Sunday, April 02, 2006

Spring Surrounds My Yard

Azaleas of all shades of pink have burst into bloom. Although the bush has an early season flower,it heralds that warm weather is here to stay. The azaleas in our yard were planted over 30 years ago and get an occasional trim after blooming. But despite the neglect we give them, they return to please us year after year.

Photinas were planted across our back yard, its leaves turning red on their tips, hence the name "Red Tip Photina." Slow to grow in heighth and breadth, a few years passed before they were providing shade on our yard. Being unfamiliar novice gardners, we were surprised to find one spring tiny bunches of flowerlets with a sweet fragrance. They deserve their own photo.

My dad raised a beautiful Grandfather's Greybeard from seeds. When he presented us with an envelope of six seeds, he expected us to plant them in our yard. We kept them for several years indecisive about waiting for their slow growth. Finally, we decided to buy three small trees to plant. The seeds had dried out and were discarded.
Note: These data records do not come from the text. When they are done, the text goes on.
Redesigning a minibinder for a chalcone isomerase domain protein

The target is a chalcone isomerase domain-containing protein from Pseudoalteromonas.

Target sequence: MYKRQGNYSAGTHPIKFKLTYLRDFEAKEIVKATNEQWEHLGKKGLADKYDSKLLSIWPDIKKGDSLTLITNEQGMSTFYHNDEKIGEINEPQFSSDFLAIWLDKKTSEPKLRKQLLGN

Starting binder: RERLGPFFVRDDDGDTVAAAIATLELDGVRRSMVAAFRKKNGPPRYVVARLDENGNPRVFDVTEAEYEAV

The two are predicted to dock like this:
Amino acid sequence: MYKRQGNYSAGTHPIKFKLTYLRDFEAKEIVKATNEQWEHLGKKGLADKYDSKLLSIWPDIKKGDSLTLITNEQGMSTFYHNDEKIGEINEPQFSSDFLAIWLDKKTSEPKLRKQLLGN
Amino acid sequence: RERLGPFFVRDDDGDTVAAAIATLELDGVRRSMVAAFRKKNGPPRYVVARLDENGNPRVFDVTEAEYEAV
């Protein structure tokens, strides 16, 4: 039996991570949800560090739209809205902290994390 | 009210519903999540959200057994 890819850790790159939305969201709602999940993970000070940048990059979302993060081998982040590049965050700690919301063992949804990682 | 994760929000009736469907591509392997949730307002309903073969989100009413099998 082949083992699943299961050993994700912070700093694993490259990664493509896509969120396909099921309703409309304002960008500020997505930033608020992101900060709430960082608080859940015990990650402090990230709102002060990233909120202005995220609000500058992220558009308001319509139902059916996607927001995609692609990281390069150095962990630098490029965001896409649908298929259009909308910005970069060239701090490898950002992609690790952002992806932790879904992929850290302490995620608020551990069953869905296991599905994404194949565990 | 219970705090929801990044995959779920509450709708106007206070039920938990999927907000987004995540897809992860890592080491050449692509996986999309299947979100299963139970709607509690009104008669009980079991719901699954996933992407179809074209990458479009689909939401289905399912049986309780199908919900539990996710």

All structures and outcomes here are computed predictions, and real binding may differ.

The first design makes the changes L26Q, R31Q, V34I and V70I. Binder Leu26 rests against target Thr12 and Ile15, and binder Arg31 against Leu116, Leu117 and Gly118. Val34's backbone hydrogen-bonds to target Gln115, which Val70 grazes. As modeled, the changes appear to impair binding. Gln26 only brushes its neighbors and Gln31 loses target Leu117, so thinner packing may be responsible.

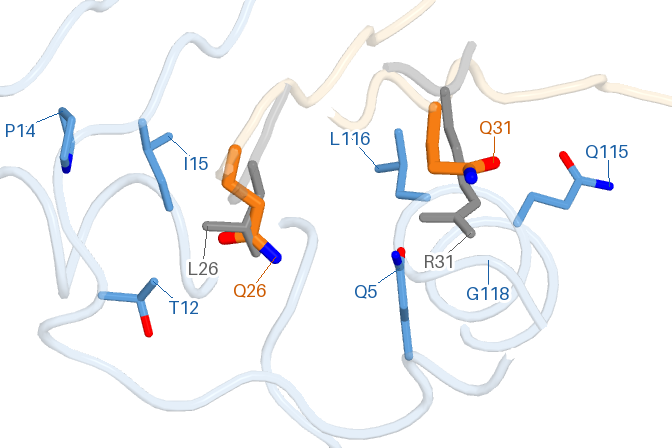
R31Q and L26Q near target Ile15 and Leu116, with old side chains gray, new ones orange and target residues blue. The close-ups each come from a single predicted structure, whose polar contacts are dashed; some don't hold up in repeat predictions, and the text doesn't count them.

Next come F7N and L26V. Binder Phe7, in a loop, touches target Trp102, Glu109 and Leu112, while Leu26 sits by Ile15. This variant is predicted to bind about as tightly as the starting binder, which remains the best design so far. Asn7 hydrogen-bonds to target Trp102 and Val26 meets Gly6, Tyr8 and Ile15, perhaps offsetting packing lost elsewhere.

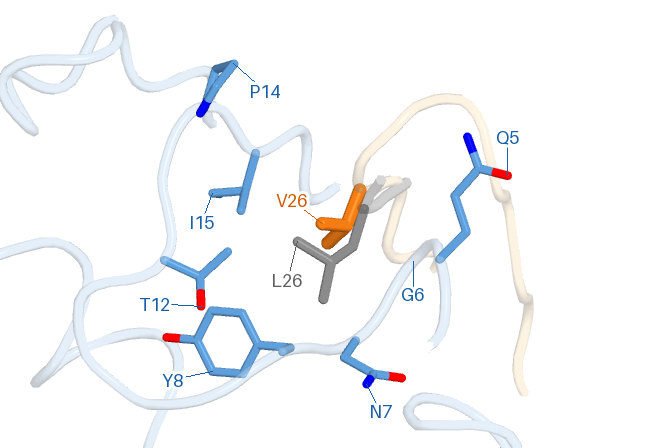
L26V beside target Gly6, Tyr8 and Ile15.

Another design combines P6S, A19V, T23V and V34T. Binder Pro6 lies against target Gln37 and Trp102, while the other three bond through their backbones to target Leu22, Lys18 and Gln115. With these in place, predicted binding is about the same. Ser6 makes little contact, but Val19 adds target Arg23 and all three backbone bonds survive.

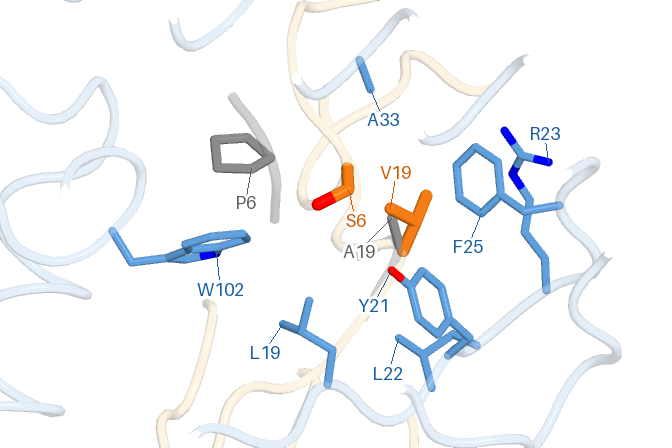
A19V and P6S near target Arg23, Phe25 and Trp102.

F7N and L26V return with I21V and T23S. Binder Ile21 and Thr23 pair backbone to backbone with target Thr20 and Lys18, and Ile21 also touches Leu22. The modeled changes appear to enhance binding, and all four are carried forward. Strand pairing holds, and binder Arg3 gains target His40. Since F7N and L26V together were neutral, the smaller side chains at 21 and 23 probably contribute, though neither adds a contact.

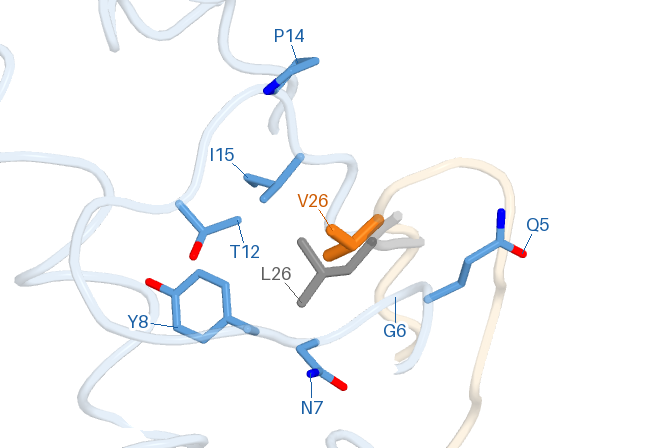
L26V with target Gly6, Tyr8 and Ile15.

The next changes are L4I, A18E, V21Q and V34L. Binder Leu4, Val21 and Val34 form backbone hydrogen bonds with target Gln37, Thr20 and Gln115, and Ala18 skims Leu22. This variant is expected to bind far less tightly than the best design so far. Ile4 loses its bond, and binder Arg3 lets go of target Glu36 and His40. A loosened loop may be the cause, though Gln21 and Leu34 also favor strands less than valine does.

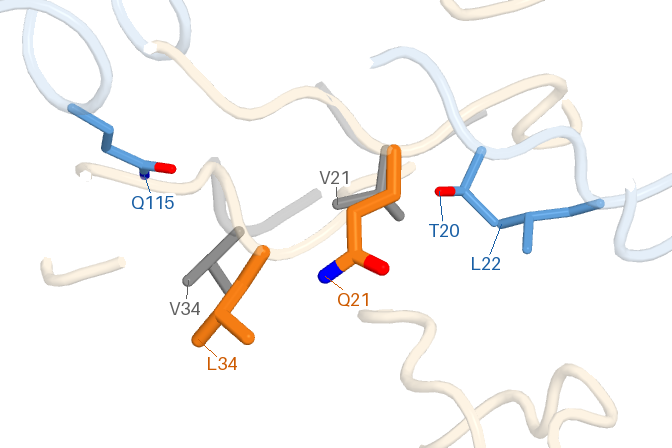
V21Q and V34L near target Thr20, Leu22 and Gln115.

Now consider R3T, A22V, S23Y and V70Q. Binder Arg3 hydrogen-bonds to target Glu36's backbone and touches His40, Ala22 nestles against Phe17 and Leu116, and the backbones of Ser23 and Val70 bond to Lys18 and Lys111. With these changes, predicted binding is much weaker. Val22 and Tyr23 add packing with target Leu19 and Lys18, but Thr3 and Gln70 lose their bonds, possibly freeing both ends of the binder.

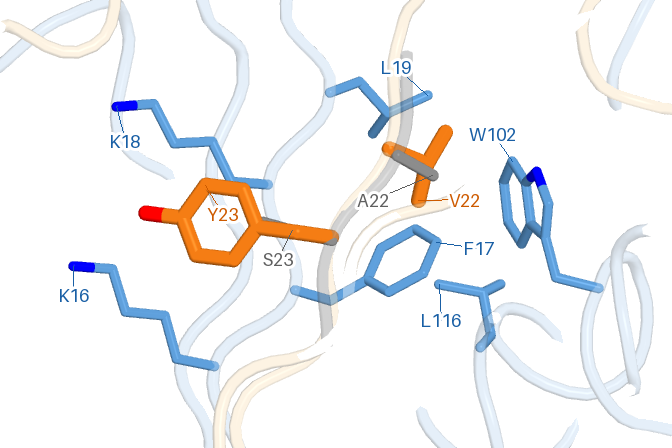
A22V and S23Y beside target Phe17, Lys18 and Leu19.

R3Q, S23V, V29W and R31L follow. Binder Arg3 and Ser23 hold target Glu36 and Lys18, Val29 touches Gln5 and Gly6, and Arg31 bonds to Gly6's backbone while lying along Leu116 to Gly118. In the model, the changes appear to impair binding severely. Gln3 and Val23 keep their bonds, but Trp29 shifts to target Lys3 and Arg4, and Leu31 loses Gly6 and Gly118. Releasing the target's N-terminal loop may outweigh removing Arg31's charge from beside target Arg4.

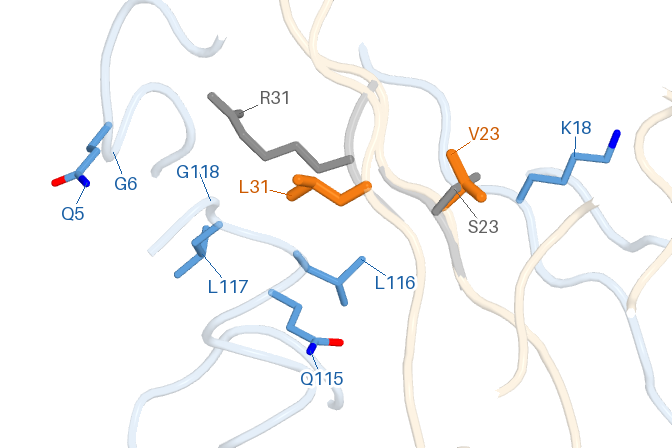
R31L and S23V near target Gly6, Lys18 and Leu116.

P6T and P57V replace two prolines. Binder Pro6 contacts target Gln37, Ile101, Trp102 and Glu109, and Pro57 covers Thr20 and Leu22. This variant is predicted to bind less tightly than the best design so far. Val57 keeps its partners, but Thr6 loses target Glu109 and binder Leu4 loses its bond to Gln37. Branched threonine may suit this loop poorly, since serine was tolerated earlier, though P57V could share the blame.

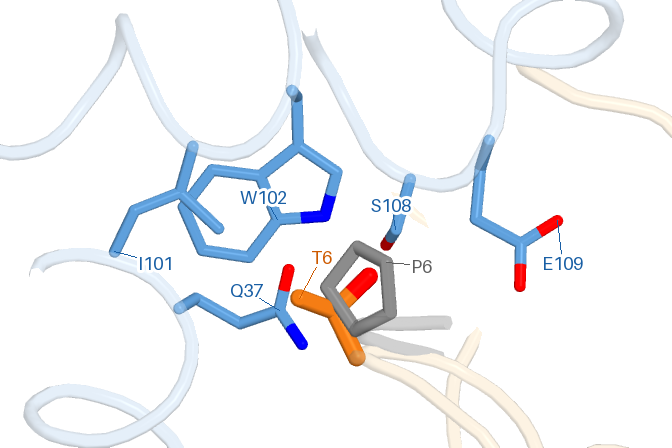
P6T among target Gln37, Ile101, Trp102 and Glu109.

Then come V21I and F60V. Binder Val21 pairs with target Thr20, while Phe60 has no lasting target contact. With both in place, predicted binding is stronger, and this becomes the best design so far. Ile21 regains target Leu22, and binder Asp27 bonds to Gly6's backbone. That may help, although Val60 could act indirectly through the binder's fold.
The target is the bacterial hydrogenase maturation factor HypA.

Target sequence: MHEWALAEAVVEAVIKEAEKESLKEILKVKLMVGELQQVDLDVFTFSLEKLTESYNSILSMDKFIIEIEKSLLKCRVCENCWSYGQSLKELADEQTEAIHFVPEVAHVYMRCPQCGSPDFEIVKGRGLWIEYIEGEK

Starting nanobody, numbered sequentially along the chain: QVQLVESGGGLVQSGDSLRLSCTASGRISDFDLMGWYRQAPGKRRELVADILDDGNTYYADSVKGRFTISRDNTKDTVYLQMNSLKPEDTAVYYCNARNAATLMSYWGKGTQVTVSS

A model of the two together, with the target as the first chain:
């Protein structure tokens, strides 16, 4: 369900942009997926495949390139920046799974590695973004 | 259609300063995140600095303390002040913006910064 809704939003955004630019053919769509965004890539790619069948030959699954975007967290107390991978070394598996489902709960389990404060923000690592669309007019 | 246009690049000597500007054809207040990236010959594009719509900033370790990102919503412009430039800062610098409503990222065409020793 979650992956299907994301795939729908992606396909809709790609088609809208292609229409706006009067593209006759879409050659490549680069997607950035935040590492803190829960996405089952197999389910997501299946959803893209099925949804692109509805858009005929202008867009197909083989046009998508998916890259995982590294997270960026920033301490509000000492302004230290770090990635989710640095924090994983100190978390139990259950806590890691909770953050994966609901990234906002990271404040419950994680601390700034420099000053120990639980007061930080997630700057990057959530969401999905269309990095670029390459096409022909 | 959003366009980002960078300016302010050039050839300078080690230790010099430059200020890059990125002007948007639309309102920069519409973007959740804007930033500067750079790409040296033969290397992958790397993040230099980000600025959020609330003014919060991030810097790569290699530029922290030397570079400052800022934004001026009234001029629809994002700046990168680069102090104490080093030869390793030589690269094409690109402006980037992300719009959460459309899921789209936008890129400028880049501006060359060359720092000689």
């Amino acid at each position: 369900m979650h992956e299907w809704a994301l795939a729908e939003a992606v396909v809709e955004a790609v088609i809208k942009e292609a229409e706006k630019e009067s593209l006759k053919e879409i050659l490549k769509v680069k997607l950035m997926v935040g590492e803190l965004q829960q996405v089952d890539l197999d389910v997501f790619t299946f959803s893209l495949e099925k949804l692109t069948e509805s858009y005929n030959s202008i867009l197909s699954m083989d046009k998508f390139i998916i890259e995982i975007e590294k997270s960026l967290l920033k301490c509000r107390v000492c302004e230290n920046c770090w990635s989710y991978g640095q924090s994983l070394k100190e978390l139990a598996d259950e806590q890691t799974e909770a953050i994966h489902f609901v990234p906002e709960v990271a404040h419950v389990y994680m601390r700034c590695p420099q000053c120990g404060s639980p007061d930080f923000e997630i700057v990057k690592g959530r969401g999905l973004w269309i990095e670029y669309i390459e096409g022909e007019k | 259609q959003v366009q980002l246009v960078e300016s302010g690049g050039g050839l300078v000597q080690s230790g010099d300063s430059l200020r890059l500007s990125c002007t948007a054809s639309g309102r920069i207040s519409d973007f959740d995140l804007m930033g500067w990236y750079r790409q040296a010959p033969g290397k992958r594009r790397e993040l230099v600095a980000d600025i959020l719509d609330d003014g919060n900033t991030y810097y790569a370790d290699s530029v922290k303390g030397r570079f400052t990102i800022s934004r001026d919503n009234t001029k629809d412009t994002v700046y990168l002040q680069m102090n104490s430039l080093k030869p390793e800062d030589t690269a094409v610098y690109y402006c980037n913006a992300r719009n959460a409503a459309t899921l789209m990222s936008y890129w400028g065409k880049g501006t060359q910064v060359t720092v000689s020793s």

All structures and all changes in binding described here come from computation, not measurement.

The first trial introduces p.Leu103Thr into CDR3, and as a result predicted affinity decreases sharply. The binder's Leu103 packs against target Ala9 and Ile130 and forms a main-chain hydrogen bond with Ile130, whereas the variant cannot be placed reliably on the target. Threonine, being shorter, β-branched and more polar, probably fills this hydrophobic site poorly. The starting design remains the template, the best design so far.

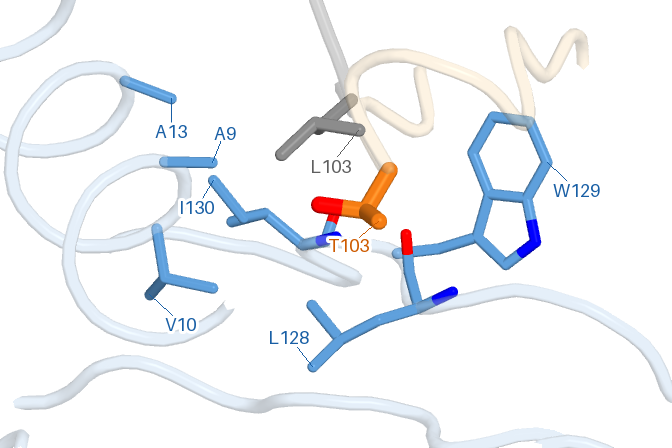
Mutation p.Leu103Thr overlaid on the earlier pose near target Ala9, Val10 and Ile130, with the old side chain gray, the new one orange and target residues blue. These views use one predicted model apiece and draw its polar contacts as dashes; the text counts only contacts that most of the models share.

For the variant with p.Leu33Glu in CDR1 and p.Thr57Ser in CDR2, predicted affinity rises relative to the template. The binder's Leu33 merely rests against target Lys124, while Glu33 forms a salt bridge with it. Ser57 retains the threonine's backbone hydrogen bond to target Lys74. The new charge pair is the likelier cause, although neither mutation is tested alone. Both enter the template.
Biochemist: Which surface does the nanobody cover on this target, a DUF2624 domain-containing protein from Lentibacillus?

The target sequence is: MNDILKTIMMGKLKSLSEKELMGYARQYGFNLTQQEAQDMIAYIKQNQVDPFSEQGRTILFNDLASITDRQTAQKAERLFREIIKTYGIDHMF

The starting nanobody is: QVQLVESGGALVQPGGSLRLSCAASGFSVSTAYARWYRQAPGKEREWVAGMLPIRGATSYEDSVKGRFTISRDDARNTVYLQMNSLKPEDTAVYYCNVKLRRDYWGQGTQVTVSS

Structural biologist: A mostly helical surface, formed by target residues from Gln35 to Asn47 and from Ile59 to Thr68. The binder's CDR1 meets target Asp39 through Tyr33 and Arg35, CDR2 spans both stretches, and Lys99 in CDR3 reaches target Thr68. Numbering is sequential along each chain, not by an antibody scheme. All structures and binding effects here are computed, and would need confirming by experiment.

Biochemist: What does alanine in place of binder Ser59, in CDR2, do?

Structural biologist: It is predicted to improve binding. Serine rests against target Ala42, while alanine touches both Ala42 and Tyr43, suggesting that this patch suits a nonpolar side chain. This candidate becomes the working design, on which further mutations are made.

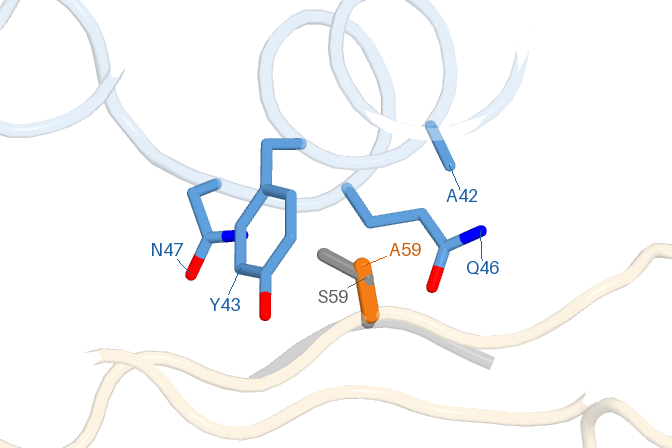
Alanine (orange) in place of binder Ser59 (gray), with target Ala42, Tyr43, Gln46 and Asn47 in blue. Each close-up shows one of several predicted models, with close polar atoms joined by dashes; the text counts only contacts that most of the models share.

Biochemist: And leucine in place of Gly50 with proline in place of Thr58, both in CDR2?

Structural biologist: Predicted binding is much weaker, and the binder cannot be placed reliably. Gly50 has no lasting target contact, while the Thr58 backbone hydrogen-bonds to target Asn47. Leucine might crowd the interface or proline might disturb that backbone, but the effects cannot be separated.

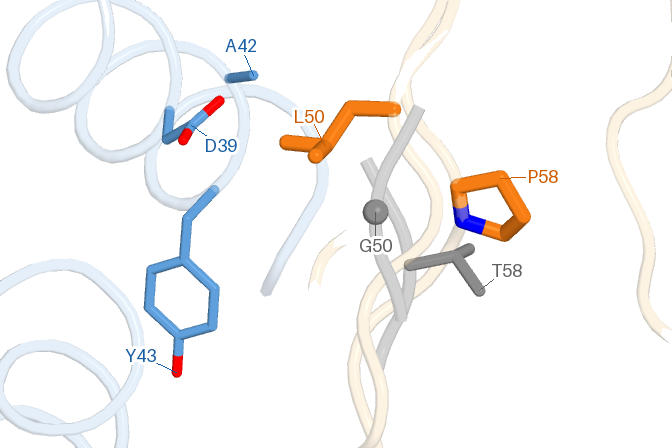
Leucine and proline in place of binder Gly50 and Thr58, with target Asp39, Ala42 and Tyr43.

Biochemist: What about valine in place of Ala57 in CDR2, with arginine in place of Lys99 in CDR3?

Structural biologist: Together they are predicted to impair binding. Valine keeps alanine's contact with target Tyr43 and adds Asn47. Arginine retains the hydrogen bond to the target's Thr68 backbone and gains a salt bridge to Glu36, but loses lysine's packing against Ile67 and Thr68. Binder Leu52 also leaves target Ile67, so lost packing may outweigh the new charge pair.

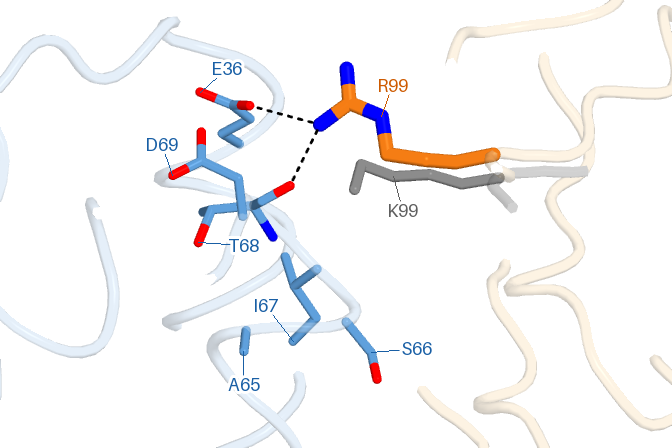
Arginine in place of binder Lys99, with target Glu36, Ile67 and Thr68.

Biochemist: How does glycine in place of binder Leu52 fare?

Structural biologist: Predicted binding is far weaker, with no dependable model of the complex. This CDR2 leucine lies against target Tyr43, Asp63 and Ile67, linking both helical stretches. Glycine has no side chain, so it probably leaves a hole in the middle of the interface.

Each spring the trees surprise us with light green leaves and tiny fingers of white flowers pushing out from underneath to droop gracefully.

As I drive away from my home and tour the small, bustling city of Madison, I am pleased with the care in which neighbors, citizens, and city officials have worked to make yards and corners of every street and roadway a surprise of myriad colorful blooms. The downtown area has Bradford Pear trees lining it, and spring is a special sight when passing through.

The East has its beautiful fall foliage, the West, its majestic mountains, and the South, its spring parade of flowering beauty. Everyone should see the natural beauty of our country before a burgeoning population destroys it.